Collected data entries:
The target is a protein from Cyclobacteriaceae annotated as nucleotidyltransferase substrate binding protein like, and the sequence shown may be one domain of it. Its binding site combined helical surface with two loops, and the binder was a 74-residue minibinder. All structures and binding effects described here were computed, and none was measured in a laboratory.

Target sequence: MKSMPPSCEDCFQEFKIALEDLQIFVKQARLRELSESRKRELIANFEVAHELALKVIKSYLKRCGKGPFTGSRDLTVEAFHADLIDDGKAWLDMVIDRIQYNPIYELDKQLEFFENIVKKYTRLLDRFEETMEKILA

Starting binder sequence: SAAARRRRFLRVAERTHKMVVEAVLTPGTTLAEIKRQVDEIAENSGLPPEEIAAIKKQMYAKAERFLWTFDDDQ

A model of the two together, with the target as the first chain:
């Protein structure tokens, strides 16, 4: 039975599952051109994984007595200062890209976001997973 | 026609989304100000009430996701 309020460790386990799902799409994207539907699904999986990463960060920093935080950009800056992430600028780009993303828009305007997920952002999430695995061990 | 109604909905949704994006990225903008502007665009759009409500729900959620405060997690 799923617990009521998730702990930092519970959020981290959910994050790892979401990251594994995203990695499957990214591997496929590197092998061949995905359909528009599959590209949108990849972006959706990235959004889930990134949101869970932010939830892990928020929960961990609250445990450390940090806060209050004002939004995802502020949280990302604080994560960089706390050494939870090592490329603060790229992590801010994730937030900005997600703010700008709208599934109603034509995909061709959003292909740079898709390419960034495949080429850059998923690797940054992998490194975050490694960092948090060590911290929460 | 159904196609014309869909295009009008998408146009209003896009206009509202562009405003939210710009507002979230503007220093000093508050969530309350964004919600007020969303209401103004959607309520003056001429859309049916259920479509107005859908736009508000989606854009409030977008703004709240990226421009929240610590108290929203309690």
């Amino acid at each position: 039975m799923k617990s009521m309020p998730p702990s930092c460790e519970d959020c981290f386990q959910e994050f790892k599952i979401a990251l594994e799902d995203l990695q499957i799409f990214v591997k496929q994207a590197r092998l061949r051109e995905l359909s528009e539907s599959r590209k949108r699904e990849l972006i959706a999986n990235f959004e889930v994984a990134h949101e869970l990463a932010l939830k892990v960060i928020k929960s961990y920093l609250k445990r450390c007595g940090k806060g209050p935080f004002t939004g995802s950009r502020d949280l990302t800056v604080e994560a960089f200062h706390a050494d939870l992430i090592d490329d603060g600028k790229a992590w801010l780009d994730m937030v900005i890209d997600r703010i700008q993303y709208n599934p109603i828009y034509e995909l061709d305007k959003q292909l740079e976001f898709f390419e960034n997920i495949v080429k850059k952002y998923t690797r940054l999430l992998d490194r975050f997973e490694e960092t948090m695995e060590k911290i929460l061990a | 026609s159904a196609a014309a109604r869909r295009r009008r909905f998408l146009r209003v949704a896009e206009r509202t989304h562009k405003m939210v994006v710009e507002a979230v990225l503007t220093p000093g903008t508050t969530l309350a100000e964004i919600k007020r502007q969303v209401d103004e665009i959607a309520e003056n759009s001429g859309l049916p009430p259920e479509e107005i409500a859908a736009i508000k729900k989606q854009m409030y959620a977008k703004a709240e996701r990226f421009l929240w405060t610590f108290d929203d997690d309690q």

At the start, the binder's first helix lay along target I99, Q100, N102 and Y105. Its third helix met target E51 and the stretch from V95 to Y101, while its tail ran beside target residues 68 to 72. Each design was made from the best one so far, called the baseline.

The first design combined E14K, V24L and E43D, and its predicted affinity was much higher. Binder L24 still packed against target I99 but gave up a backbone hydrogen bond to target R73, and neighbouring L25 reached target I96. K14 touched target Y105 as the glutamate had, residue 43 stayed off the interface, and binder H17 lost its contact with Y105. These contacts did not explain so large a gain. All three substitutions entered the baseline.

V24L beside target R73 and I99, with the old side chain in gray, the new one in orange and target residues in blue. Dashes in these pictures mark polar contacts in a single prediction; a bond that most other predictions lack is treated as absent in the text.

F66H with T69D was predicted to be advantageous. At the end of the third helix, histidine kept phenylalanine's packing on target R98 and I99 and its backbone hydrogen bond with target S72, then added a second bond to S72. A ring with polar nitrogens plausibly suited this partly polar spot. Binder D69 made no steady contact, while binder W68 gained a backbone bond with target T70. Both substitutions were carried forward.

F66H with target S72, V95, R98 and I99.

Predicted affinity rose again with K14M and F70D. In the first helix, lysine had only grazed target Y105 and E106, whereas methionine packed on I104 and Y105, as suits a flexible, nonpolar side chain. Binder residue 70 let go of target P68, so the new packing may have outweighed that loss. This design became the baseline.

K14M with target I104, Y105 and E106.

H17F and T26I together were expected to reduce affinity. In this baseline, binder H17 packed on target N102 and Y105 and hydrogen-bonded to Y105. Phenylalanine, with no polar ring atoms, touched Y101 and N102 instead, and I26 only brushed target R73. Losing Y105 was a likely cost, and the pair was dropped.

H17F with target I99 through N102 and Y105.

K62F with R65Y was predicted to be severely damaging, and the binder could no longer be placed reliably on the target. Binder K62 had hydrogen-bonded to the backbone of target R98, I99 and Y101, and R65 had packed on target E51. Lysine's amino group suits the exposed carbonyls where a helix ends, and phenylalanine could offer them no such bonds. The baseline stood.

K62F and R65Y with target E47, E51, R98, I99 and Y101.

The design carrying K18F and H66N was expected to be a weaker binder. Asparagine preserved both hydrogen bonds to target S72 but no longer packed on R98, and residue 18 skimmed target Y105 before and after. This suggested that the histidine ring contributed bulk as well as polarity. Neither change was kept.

==

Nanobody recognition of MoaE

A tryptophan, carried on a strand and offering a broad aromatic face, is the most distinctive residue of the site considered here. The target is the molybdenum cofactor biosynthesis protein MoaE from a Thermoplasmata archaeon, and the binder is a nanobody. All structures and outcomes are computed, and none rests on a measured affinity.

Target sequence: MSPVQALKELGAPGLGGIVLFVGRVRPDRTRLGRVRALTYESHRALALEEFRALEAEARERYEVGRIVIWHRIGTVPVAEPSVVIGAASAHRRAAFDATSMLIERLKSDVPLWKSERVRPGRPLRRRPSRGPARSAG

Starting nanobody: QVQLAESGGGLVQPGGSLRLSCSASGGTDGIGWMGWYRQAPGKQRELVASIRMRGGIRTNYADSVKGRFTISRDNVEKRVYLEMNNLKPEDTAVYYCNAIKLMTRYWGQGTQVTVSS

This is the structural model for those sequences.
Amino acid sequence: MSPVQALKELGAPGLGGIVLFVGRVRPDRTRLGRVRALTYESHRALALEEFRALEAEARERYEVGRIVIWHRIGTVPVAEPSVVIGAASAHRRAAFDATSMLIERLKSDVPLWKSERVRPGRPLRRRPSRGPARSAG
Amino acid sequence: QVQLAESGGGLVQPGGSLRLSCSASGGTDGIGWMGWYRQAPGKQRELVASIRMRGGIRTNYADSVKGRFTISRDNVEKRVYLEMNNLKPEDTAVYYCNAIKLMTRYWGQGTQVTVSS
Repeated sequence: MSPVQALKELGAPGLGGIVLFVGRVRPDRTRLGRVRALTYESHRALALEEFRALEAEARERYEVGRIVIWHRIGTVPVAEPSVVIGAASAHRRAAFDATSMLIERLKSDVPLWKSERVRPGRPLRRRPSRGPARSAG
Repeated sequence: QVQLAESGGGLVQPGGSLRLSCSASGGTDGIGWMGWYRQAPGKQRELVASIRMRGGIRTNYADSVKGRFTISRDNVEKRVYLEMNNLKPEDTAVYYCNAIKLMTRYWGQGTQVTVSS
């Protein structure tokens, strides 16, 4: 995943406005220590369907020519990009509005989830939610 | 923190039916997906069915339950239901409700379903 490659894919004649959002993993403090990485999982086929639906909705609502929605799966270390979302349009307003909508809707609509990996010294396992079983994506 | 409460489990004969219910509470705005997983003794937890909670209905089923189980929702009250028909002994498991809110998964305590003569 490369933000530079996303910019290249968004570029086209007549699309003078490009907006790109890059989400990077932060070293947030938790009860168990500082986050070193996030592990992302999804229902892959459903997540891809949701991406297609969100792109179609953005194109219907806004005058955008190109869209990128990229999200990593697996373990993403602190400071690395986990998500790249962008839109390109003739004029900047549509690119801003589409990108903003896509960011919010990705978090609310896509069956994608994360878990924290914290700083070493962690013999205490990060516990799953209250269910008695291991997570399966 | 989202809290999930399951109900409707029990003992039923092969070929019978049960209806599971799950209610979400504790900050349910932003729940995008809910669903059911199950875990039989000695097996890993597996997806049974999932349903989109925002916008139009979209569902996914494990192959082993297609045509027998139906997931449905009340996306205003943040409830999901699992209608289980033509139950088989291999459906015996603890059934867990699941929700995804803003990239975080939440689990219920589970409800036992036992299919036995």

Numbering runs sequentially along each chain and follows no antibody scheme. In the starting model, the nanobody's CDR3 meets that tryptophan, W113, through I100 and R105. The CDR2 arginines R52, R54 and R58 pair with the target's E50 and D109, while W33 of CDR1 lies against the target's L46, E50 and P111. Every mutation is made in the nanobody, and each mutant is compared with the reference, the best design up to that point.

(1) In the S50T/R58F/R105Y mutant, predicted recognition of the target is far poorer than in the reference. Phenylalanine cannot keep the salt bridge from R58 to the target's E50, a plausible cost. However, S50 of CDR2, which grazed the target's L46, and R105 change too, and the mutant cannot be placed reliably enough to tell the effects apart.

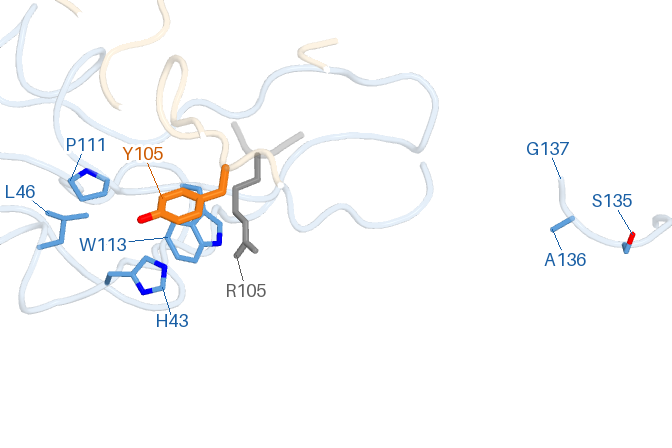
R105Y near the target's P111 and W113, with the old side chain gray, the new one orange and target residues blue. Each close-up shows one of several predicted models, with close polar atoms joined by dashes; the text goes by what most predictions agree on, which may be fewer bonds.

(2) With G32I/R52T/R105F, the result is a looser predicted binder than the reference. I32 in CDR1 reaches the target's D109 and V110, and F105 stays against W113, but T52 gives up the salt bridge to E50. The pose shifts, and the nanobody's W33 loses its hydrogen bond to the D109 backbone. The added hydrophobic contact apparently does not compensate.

*WORK TO BE COMPLETED*.
Look above for the line holding "K14M with target I104, Y105 and E106.", then set down exactly that line and every line after it up to and including the line holding "K62F and R65Y", with nothing else.

*WRITTEN RESPONSE*.
K14M with target I104, Y105 and E106.

H17F and T26I together were expected to reduce affinity. In this baseline, binder H17 packed on target N102 and Y105 and hydrogen-bonded to Y105. Phenylalanine, with no polar ring atoms, touched Y101 and N102 instead, and I26 only brushed target R73. Losing Y105 was a likely cost, and the pair was dropped.

H17F with target I99 through N102 and Y105.

K62F with R65Y was predicted to be severely damaging, and the binder could no longer be placed reliably on the target. Binder K62 had hydrogen-bonded to the backbone of target R98, I99 and Y101, and R65 had packed on target E51. Lysine's amino group suits the exposed carbonyls where a helix ends, and phenylalanine could offer them no such bonds. The baseline stood.

K62F and R65Y with target E47, E51, R98, I99 and Y101.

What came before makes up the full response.